If a person is charged with a crime they have two choices. They can plead guilty and forgo a trial or they can plead not guilty and go to trial. When a person pleads not guilty, that is not a comment on whether or not they carried out the crime they are being accused of. It could mean that although they committed the crime, they feel that they had a good reason for doing so and therefore they should be found not guilty. People who admit to committing a crime but feel that they should be exonerated for a variety of reasons present what is known as an affirmative criminal defense. People use many different types of reasons for their affirmative criminal defense but there a few popular ones.
Television shows and movies love to use the insanity defense in their portrayal of criminal cases. But the truth is, this affirmative criminal defense is not used often. Insanity defenses only work if a jury can be convinced that the defendant was totally incapable of understanding what they were doing and the consequences of their actions. Even for people with real mental defects it is difficult to meet that criteria. And because it is so difficult to convince a jury that a defendant is too insane to be found guilty, this defense is only used as a last ditch effort for defendants who refuse to plead guilty even when the evidence is stacked against them.
The coercion and/or duress affirmative criminal defense is used more often. This defense states that a defendant only committed a crime because another individual threatened them with harm if they did not commit crime. A defendant can claim coercion even if the threat was against them personally; having a member of their family be threatened would also fall under the coercion and duress defense.

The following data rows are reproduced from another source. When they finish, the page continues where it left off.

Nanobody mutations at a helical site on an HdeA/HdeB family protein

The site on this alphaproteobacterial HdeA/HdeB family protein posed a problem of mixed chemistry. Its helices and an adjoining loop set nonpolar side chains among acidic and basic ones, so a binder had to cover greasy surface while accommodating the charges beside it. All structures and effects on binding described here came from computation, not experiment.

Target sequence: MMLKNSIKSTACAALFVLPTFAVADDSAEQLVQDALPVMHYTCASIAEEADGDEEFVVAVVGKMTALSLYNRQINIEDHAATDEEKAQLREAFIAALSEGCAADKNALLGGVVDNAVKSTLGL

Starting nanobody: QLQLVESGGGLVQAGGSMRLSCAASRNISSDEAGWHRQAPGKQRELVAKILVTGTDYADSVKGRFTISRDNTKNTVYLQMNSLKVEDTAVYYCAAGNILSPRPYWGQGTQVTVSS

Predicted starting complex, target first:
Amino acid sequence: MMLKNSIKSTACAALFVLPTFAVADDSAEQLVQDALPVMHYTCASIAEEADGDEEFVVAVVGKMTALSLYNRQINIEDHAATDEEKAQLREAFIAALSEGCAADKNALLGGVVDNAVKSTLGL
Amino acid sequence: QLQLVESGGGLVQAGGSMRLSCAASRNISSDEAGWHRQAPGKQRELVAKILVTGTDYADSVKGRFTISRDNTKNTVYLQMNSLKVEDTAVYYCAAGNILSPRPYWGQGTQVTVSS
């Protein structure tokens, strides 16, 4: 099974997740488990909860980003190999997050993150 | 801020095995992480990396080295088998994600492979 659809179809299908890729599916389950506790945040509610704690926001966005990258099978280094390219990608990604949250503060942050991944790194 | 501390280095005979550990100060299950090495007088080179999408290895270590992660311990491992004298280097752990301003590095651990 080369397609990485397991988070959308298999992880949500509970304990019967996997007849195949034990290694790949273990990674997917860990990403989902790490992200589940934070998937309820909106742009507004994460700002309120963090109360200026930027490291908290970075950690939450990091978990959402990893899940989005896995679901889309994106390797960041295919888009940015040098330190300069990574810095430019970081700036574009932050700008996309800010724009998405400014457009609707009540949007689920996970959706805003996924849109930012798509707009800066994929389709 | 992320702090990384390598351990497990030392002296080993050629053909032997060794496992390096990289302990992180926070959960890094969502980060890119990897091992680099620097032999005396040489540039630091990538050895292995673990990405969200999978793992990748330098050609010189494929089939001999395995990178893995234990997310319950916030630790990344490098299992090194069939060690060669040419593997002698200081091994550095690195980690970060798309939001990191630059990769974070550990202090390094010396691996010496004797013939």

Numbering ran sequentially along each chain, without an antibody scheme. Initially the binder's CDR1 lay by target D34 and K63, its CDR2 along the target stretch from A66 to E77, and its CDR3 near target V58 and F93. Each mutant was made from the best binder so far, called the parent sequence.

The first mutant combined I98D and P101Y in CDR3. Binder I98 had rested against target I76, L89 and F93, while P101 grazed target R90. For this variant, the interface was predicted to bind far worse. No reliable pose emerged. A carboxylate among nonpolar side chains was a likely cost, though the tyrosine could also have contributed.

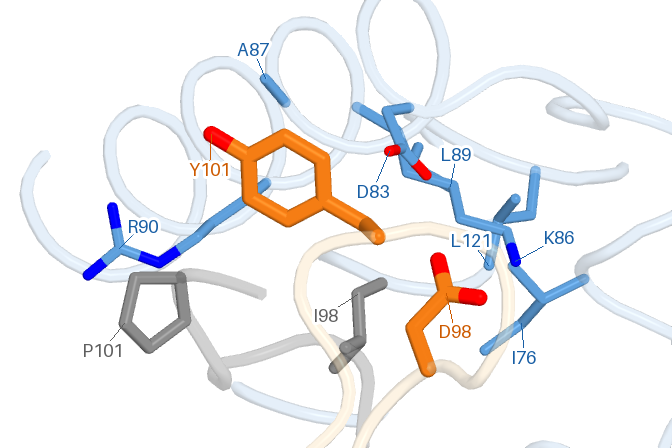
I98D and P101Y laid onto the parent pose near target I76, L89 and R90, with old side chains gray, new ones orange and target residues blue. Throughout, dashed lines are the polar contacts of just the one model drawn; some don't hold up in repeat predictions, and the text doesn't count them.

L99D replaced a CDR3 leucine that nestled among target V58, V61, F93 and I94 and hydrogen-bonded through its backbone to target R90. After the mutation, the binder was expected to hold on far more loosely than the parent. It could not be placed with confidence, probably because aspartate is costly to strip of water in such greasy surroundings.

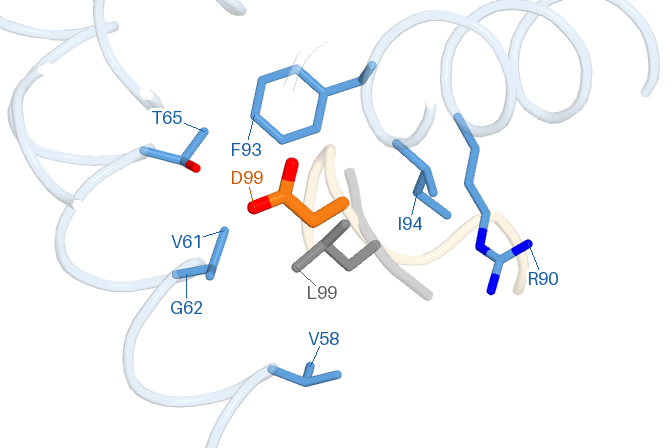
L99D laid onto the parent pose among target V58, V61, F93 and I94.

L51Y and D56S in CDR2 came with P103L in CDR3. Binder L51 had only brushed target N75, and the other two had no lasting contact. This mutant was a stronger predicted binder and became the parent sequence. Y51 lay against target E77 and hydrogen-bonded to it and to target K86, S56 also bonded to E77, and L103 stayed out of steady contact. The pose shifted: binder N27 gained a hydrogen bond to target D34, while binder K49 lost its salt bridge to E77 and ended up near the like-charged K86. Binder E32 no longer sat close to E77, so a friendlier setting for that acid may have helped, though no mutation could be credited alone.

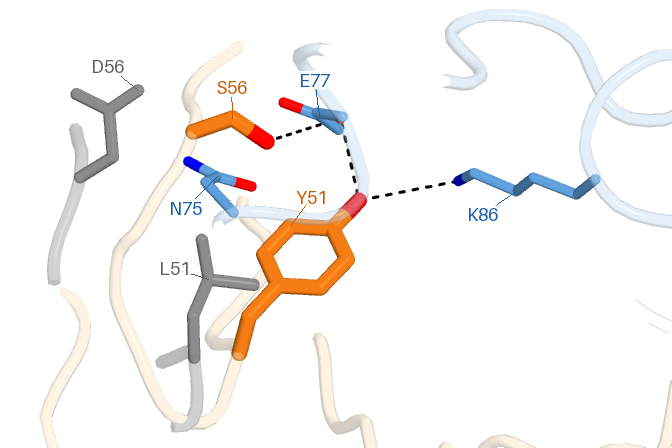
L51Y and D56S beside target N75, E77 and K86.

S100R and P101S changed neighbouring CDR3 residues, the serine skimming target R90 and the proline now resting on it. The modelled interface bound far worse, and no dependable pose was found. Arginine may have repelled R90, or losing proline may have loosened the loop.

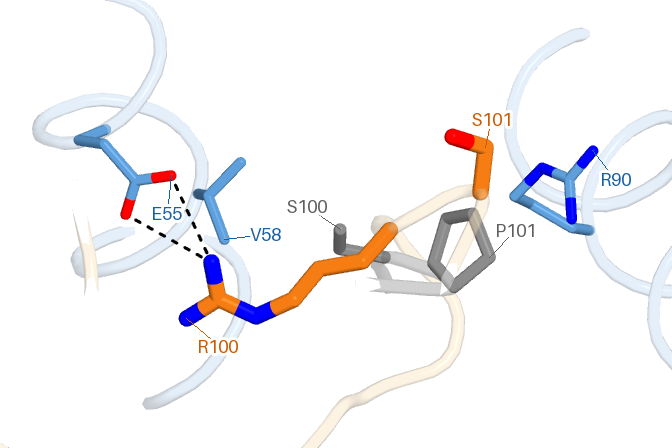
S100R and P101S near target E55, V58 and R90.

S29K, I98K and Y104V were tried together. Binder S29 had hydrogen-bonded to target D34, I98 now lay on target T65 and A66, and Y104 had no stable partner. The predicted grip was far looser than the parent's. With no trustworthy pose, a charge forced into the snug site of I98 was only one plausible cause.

A defendant cannot use this defense if they were involved in a crime that brought about the coercion. For instance, if a defendant and another individual car jack someone and the defendant is forced at gun point to shoot the car jack victim, they cannot claim coercion in the shooting. This defense is almost always used in cases where there are co-defendants. It is rare that a defendant claims a person who was not involved in the crime at all coerced them.
The most widely used affirmative criminal defense is self-defense. Self-defense also happens to be the affirmative criminal defense that acquits defendants the most. People who are accused of murder and serious assault use this defense. One reason why this defense is so successful is because, sadly, the victim is deceased and cannot tell their side of the story.